Having just introduced the Colorful Caratheodory's Theorem, Barany presents the following theorem as an application:
Let $G(V,A)$ be a directed graph with $|V|=n$ and let $C_1, \ldots, C_n$ be directed cycles in $G$. Then there exist arcs $a_i \in C_i$ such that the set $\{a_1, \ldots, a_n\}$ contains a directed cycle.
The proof goes as follows (paraphrased):
Let $V = \{v_1, \ldots, v_n\}$ and for an arc $a\in A$ from $v_i$ to $v_j$ consider the point $p_a\in \mathbb R^n$ given by $p_a = e_j -e_i$, where $e_1, \ldots, e_n$ is the standard basis. Note that $p_a \in H = \{x\in \mathbb R^n: 1^Tx = 0\}$ for all $a\in A$. This implies that the points $p_a$ lie in an affine space of dimension $(n-1)$.
Additionally, note that for any directed cycle $C$ in $G$ we have that $\sum_{a\in C} p_a =0$. Let $K_i = \text{Conv}\{p_a : a\in C_i\}$, and note that $0 \in K_i$ for every $i\in [n]$ since, $$ 0 = \sum_{a\in C} p_a = \sum_{a\in C} \frac{1}{|C|} p_a. $$ It follows from the Colorful Caratheodory Theorem that there exist points $p_{a_1}, \ldots, p_{a_n}$ such that $a_i \in C_i$ for each $i$ and $0 \in \text{Conv}\{p_{a_1}, \ldots, p_{a_n}\}$. WLOG let $k$ be the number of non-zero terms, so there exist constants $\alpha_i >0$ such that $$ 0 = \sum_{i=1}^k \alpha_i p_{a_i}, \text{ and } \sum_{i=1}^k \alpha_i =1. $$
It is at this point that I get stuck on an assertion made in the document: it follows from the above that the non-zero constants are all equal, i.e. that $\alpha_1 = \alpha_2 = \ldots = \alpha_k =\frac{1}{k}$.

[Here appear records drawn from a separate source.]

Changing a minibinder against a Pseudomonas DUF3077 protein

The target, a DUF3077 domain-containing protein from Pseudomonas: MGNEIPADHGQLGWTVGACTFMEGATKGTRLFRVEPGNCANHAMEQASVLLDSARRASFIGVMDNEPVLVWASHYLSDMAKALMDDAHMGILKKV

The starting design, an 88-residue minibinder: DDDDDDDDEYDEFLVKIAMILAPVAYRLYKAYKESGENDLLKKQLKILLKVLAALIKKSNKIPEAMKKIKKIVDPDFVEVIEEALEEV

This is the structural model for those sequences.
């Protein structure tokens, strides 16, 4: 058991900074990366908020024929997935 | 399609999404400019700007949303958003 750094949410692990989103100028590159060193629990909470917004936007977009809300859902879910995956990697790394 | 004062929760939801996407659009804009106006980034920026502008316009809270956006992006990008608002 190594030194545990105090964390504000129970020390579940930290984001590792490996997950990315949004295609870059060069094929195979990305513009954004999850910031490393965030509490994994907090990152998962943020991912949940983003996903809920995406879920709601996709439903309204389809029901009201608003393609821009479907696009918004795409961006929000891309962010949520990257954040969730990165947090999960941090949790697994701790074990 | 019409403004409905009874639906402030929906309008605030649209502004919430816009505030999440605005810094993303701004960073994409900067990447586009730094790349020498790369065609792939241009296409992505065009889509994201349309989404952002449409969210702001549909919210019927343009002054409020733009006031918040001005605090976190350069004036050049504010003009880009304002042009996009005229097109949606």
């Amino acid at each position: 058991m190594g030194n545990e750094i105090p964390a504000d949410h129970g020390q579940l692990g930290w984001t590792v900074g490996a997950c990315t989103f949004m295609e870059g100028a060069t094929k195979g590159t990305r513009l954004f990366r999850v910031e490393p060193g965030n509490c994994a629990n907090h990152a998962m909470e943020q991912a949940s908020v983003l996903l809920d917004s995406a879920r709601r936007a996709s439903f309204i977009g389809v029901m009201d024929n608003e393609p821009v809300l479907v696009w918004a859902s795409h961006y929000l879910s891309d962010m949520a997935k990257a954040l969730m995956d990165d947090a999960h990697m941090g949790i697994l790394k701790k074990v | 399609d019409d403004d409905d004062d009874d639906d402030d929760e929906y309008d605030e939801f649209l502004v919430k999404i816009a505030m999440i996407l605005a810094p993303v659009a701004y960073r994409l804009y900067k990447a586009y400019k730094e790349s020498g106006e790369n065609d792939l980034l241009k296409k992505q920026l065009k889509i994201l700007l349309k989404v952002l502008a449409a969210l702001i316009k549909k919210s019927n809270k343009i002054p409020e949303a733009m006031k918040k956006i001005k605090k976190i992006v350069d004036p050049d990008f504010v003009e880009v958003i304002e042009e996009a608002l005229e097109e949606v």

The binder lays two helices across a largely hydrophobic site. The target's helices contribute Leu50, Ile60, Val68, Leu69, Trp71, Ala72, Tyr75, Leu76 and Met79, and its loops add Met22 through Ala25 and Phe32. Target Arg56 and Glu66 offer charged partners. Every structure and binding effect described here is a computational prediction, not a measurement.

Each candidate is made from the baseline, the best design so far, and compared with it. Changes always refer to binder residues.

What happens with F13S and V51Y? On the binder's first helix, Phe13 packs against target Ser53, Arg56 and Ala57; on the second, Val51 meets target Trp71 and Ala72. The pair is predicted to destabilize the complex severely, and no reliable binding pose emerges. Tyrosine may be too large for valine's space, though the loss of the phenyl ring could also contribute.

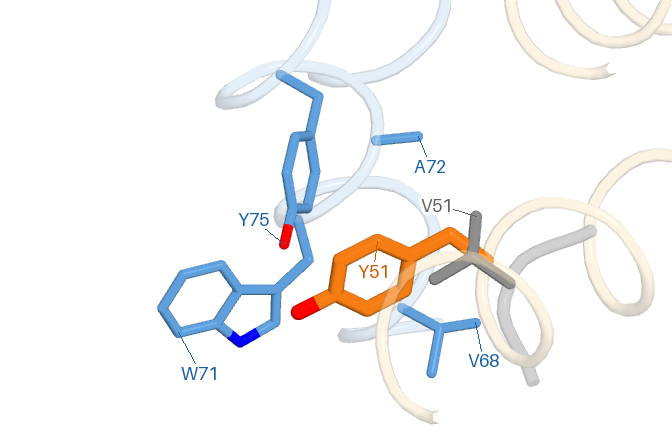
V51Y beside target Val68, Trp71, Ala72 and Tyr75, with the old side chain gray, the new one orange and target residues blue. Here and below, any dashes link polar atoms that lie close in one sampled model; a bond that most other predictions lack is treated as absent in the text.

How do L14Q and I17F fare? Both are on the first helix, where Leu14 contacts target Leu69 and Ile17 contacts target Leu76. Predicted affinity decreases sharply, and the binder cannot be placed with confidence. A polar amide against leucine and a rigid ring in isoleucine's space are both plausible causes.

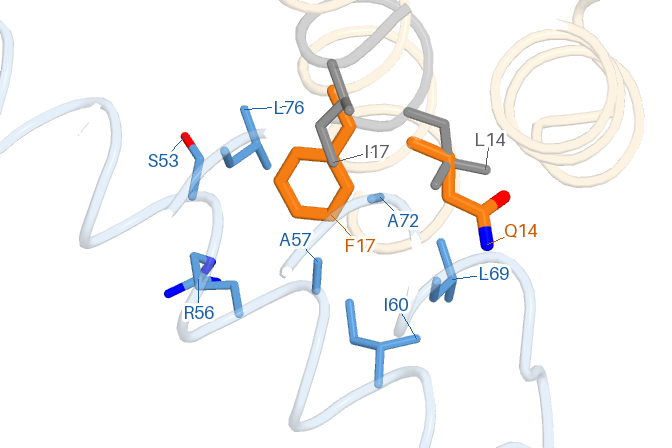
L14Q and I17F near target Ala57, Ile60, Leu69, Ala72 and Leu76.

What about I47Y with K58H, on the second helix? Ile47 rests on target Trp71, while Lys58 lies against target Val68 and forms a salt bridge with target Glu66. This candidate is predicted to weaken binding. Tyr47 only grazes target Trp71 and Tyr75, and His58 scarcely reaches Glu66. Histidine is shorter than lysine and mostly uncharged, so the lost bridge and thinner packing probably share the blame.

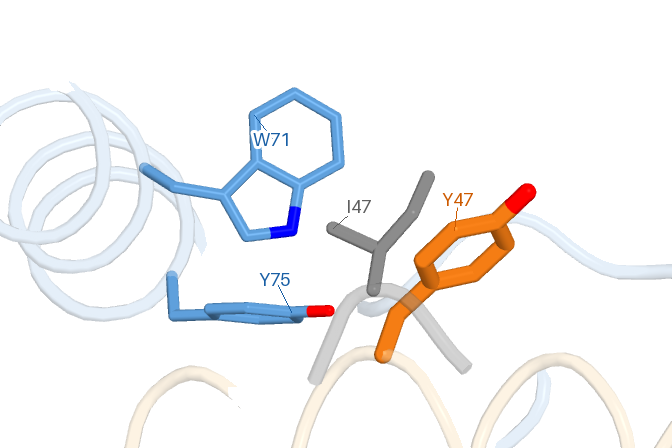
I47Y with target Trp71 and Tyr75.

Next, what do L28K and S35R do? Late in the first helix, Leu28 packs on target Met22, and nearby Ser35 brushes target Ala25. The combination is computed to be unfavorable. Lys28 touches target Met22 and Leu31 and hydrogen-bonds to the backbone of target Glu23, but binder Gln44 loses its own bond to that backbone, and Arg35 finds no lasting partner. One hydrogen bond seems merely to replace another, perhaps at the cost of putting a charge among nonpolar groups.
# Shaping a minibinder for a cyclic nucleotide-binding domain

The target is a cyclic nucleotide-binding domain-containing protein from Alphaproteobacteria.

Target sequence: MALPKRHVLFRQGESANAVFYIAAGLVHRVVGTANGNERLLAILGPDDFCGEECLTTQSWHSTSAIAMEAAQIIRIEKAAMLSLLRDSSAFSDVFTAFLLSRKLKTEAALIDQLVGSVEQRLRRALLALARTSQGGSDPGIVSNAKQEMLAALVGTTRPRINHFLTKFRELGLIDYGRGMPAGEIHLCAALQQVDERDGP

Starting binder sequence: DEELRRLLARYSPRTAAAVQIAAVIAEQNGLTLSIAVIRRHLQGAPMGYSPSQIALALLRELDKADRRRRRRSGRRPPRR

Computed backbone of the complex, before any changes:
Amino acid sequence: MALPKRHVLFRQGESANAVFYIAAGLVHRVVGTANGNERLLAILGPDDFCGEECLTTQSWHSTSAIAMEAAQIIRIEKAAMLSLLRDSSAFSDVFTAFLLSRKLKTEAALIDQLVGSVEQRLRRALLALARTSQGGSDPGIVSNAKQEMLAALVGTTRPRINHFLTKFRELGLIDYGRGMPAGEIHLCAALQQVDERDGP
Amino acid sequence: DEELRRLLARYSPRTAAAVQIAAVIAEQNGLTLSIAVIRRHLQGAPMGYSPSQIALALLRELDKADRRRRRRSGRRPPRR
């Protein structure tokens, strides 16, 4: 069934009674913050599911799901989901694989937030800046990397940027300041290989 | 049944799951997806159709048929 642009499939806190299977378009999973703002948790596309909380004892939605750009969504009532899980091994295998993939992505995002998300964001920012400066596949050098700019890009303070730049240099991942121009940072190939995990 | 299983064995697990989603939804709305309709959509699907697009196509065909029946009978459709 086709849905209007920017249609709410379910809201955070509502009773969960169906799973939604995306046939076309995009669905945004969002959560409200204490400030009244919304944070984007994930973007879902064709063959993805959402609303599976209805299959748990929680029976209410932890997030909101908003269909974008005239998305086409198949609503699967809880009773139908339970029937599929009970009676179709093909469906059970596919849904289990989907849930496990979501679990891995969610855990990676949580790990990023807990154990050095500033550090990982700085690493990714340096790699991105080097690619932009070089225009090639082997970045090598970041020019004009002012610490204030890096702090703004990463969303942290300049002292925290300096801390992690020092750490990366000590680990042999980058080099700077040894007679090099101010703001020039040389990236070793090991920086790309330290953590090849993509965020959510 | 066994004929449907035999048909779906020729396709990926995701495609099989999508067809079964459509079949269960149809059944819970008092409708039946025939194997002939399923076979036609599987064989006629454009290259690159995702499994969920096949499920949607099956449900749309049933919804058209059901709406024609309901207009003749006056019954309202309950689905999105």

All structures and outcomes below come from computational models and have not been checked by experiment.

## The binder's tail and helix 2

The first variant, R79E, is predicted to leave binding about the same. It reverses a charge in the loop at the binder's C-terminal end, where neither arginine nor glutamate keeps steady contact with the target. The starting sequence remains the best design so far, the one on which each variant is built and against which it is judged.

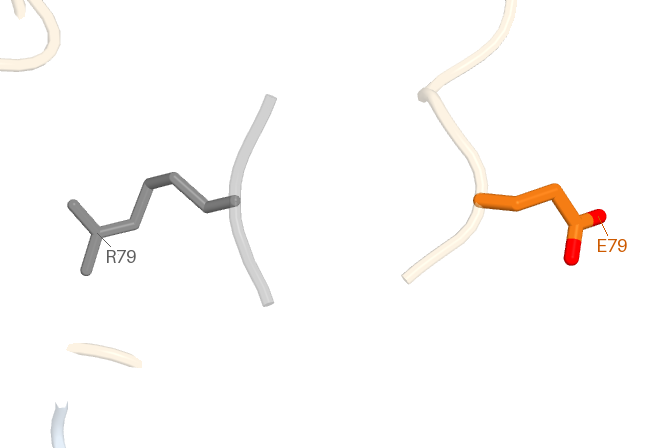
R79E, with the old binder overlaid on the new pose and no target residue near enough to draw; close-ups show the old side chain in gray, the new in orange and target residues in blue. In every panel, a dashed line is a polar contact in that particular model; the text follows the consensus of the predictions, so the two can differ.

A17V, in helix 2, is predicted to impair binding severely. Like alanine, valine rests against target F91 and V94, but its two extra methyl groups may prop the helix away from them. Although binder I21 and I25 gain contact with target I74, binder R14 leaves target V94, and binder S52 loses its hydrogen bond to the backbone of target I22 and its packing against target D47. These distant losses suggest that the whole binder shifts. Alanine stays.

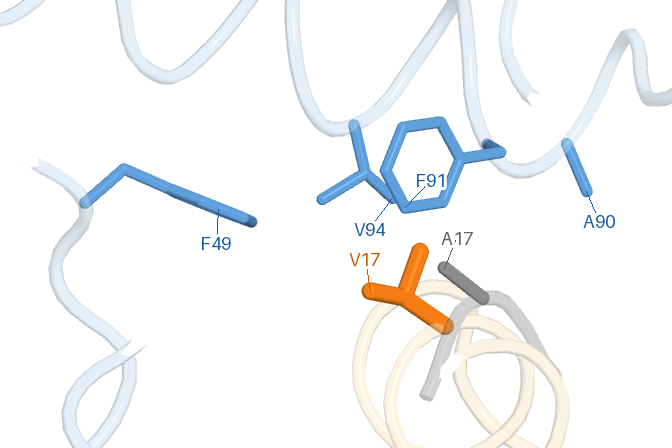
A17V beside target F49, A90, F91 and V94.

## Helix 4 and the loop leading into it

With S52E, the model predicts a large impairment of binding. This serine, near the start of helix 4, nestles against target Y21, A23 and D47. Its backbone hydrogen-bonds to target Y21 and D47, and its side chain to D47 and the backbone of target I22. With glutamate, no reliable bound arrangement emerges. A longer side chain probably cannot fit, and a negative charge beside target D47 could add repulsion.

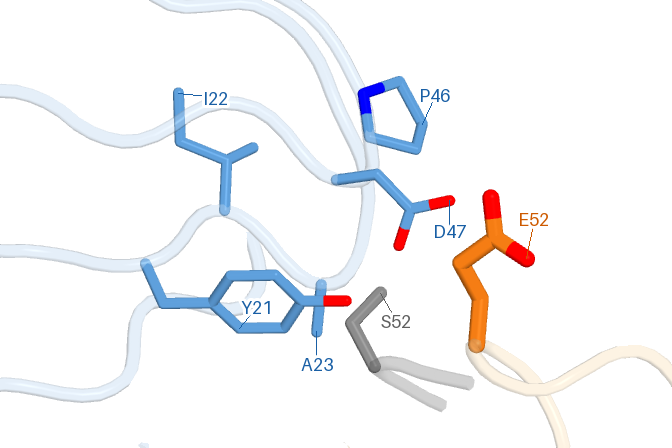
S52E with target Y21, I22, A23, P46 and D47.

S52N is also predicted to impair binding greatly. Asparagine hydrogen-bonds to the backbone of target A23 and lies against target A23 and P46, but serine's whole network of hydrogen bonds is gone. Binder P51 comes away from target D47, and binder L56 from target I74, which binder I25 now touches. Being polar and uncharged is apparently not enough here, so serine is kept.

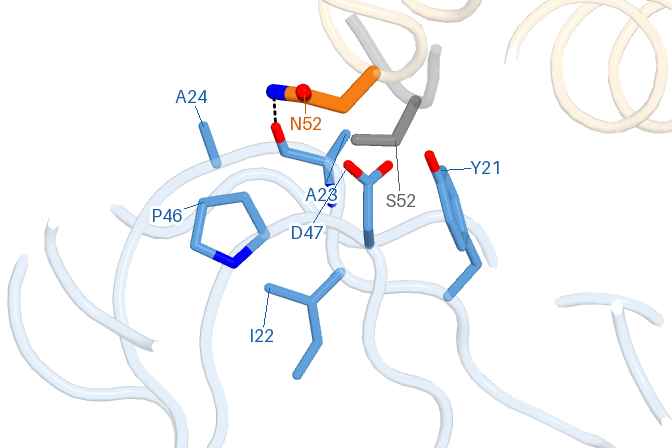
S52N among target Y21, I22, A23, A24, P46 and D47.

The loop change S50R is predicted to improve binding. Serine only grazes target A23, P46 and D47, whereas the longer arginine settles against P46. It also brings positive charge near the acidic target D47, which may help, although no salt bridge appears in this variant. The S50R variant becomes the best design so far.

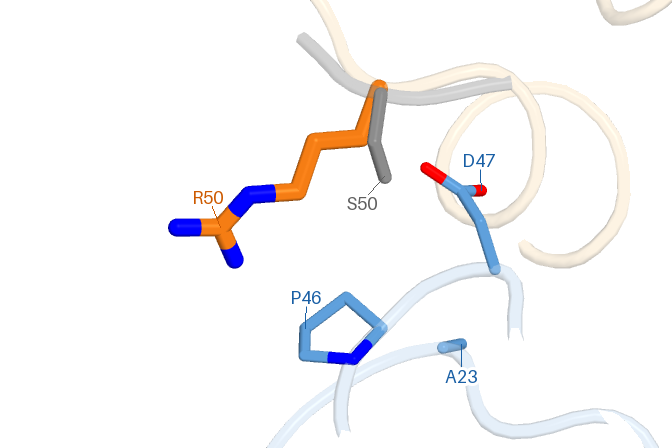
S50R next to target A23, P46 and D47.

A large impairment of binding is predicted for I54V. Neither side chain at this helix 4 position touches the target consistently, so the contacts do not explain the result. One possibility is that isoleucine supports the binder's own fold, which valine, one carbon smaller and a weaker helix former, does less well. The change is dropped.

From there it is easy to show that the corresponding arc set $\{a_1 , \ldots, a_k\}$ has a directed cycle. I did this by a proof by contradiction. Start at the first arc, $a_1 = v_i \to v_j$. By the results above, there must be an another arc in our set with start node $v_j$ to cancel the contribution of the first arc. Proceeding in this way we show that eventually we must return to an arc we already visited, giving us the directed cycle.
Any help understanding the assertion in bold would be appreciated. I figure there must be some counting argument, since among the points $p_a$ we have exactly $k$ 1's and $k$ -1's, but I am not seeing it.
First note, be very careful in how you restate the proof. Saying "$k$ is the number of non-zero terms" is very different from letting $k$ be minimal so that $\mathbf{0} \in \text{conv}(\{p_{a_i}\}_{i=1}^k)$. After all, there are no zero terms!
Every vector $p_{a_j}$ is the same distance from $\mathbf{0}$. Indeed, for each $i$ we have $d(\mathbf{0},p_{a_i}) = 2^{1/n}$. It follows that the unique expression of $\mathbf{0}$ as a convex combination of the $p_{a_i}$ has some constant scalar whose $k$-fold sum is $1$. The only candidate for such a scalar is $1/k$.